3. Removal of the Regulation at 29 CFR §2550.401c-1, Implementing ERISA Section 401(c), Clarifying the Application of ERISA to Insurance Company General Accounts with Respect to Policies Issued on or Before December 31, 1998 (“Transition Policies”)(RIN 1210-AC34)
To address uncertainties confronting the life insurance industry following the U.S. Supreme Court’s 1993 Harris Trust decision interpreting the meaning of the term “guaranteed benefit policy” under ERISA section 401(b)(2), Congress amended the statute to add section 401(c). Section 401(c) directed DOL to issue regulations providing guidance as to when an insurer will hold plan assets in its general account with respect to Transition Policies. DOL’s implementing regulations allow insurers to avoid the presence of plan assets within their general accounts by reason of having issued Transition Policies by furnishing Transition Policy contract holders with initial and annual disclosures, and by providing for contract termination and withdrawal rights that meet certain minimum standards.

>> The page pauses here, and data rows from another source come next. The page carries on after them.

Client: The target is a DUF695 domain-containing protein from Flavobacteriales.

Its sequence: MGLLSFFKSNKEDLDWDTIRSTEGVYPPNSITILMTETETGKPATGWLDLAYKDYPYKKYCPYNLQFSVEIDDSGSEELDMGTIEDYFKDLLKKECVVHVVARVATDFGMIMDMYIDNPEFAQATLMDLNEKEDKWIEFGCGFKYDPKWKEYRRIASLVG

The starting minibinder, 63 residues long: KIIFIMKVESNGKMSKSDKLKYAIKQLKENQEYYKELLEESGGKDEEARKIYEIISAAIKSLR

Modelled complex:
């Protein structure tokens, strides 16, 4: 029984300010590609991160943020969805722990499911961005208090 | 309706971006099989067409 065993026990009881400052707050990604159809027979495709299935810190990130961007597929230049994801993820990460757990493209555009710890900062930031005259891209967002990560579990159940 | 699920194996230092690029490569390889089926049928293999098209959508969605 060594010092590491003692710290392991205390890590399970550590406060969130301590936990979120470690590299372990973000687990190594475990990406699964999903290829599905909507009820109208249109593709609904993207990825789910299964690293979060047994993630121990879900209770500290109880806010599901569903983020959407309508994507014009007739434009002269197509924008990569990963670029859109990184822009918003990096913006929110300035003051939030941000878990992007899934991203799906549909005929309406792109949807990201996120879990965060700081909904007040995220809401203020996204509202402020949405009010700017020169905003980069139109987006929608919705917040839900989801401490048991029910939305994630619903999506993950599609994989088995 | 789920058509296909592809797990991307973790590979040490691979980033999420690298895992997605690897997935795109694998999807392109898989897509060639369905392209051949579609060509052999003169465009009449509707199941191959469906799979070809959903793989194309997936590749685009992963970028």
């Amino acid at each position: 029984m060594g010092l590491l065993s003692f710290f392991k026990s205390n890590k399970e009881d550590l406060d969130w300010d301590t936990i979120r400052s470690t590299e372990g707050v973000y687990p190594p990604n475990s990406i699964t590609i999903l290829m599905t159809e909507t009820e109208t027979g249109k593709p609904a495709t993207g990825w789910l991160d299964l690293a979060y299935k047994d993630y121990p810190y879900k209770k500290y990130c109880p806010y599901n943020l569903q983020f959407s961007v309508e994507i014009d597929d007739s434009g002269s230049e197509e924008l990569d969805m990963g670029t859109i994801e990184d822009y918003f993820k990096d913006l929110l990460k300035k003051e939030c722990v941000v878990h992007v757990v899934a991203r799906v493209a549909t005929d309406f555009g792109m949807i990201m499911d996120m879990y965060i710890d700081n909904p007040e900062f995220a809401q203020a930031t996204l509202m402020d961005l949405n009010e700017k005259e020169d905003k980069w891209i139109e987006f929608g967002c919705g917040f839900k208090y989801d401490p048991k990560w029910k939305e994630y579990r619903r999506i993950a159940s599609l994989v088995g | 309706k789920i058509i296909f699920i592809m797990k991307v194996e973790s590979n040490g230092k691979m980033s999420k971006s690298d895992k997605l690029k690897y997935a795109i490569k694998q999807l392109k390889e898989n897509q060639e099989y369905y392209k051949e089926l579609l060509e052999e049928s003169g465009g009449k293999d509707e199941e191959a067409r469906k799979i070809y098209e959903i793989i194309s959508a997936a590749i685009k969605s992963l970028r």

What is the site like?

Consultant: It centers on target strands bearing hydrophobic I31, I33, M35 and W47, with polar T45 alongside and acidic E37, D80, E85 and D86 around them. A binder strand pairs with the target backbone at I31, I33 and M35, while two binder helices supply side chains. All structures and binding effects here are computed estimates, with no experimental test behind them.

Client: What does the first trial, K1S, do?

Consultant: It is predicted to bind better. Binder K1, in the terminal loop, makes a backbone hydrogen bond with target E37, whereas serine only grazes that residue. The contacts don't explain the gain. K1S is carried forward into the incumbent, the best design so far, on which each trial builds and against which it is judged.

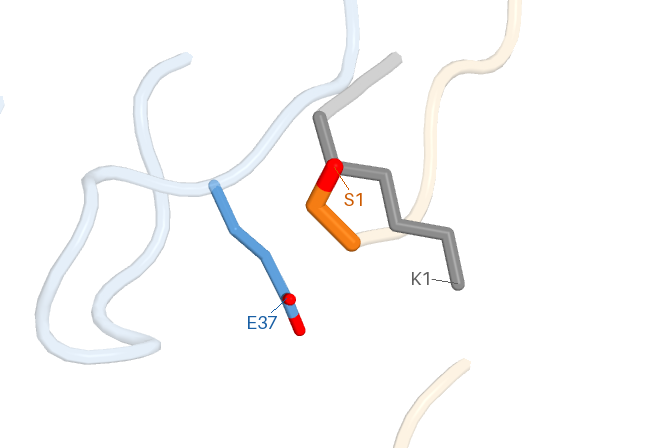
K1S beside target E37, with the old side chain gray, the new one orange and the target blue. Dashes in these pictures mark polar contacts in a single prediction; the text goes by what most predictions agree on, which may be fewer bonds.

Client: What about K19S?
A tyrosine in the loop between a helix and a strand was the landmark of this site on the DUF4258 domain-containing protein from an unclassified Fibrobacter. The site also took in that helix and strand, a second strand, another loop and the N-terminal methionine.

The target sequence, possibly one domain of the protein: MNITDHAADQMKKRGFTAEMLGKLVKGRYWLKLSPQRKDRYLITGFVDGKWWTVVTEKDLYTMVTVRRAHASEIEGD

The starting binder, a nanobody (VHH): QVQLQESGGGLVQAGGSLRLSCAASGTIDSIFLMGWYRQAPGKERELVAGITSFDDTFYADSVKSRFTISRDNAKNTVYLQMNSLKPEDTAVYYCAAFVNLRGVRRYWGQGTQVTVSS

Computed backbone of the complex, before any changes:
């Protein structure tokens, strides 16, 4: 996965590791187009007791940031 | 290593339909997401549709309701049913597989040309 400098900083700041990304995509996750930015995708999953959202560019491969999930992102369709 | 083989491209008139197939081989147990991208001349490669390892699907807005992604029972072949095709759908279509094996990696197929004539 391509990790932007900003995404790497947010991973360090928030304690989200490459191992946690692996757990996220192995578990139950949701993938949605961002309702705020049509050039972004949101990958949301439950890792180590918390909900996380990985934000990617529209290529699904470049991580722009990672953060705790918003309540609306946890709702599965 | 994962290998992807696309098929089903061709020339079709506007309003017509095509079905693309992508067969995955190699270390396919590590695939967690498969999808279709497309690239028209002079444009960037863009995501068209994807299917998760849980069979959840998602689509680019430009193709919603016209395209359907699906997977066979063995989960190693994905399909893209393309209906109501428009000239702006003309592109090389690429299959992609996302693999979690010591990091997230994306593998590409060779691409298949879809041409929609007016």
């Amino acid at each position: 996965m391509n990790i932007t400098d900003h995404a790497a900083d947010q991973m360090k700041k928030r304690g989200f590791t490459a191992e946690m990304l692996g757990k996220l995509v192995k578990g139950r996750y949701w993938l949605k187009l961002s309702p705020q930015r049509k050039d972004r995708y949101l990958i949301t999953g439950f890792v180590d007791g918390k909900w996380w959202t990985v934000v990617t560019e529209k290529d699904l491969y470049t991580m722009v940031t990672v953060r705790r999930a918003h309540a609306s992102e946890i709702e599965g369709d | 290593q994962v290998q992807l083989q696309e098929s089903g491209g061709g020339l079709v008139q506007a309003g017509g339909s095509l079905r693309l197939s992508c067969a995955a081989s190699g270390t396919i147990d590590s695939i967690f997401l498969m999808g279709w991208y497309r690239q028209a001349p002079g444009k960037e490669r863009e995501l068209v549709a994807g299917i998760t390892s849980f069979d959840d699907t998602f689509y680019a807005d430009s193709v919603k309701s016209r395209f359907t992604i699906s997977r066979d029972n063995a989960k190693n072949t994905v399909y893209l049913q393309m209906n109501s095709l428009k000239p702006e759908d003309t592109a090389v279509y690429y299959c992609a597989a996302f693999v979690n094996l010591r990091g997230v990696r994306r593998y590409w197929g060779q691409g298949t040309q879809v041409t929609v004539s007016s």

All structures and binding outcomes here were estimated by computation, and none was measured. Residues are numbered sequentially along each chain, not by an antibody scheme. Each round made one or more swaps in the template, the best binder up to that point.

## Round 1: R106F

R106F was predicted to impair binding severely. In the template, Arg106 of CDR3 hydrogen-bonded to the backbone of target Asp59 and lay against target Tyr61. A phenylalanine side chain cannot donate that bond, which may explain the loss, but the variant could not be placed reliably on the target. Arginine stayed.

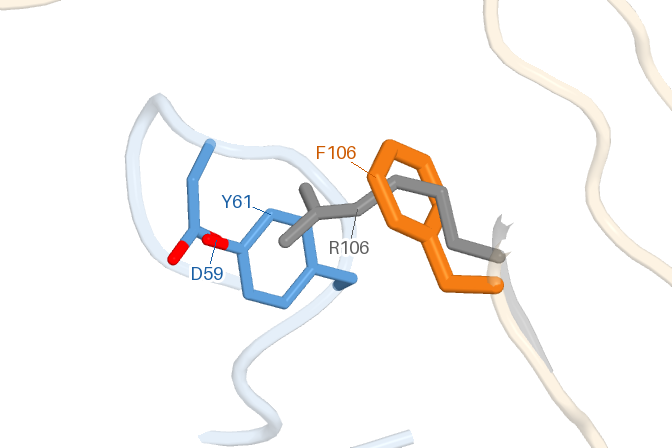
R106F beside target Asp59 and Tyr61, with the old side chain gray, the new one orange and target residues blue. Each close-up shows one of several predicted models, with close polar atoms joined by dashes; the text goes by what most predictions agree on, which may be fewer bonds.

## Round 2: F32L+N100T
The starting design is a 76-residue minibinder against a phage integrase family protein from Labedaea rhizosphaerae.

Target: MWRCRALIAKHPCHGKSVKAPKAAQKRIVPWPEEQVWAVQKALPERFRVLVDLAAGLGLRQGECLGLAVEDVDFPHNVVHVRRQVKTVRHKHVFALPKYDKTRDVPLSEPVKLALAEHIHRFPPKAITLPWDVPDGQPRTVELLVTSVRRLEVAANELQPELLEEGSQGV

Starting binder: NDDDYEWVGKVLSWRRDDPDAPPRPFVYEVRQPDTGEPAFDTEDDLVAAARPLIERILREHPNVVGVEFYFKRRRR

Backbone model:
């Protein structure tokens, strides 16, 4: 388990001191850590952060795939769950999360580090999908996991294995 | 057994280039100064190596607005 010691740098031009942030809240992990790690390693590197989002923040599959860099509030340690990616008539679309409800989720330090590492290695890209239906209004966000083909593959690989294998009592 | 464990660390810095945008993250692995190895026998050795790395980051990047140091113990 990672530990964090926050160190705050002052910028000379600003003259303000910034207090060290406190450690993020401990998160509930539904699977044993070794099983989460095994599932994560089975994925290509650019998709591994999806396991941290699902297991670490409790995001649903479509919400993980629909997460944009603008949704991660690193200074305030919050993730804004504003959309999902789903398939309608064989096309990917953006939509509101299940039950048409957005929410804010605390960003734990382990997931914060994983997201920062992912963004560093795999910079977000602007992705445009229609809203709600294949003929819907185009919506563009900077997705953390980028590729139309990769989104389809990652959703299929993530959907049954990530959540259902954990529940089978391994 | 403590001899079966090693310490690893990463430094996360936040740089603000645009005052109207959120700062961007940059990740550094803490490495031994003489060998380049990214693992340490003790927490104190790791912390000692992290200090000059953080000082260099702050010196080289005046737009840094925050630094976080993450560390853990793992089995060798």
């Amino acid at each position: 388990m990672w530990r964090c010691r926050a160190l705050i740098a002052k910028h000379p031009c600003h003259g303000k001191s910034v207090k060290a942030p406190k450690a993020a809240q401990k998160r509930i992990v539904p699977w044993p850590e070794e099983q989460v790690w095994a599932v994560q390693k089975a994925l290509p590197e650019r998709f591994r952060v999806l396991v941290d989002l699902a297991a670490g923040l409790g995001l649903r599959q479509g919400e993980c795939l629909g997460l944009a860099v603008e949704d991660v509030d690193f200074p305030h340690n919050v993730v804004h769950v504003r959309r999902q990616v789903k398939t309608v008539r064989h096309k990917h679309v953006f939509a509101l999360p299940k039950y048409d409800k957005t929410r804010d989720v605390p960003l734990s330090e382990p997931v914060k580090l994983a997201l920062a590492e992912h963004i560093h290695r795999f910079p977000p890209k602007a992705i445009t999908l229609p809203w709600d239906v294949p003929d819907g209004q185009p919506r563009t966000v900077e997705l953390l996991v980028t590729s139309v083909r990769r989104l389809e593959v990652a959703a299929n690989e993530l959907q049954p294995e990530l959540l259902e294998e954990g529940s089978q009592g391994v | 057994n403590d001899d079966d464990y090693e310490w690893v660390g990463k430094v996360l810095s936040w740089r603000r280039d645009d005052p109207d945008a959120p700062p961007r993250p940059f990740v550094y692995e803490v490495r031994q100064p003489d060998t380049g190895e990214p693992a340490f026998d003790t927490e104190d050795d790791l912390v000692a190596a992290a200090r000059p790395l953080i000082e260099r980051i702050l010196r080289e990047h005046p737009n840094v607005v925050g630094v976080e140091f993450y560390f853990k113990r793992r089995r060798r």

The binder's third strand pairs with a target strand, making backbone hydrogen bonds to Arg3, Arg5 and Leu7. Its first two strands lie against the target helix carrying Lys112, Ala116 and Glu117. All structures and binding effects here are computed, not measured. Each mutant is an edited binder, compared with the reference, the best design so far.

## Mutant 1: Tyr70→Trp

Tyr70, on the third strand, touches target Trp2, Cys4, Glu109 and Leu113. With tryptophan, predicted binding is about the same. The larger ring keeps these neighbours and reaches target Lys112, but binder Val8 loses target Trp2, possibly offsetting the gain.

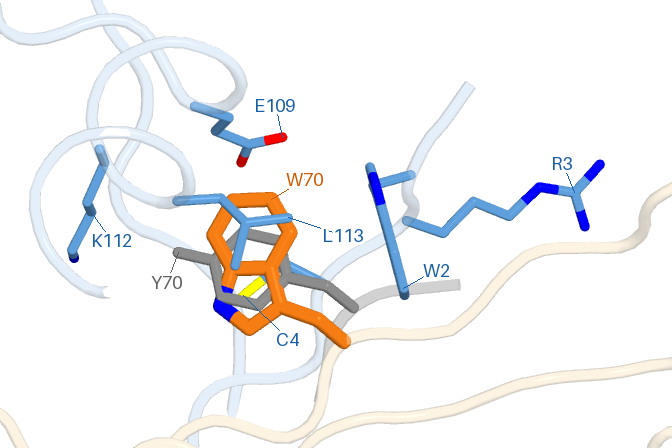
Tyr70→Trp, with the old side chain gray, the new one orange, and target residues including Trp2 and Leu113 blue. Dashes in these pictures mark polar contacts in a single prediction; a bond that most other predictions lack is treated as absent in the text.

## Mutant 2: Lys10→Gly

DOL expresses the view that since only policies issued on or prior to December 31, 1998, may qualify as Transition Policies, it is unlikely that any such policies remain in effect more than 25 years later. DFR RIN 1210-AC34 would remove the 401c-1 regulation and would, therefore, also remove the protections available under ERISA section 401(c) for a life insurance company if it still has Transition Policies in effect.
We hope that this is helpful. Please contact your Groom relationship attorney if there are any questions or if you would like additional information.
[1] The DFR preamble includes a footnote explanation that the removal of the regulatory safe harbor is not to be construed as a DOL disavowal of its principles and that if a fiduciary were to satisfy (intentionally or otherwise) the conditions of the regulatory safe harbor notwithstanding its removal from the Code of Federal Regulations, DOL would not challenge the selection of the annuity under section 404(a)(1)(B) of ERISA.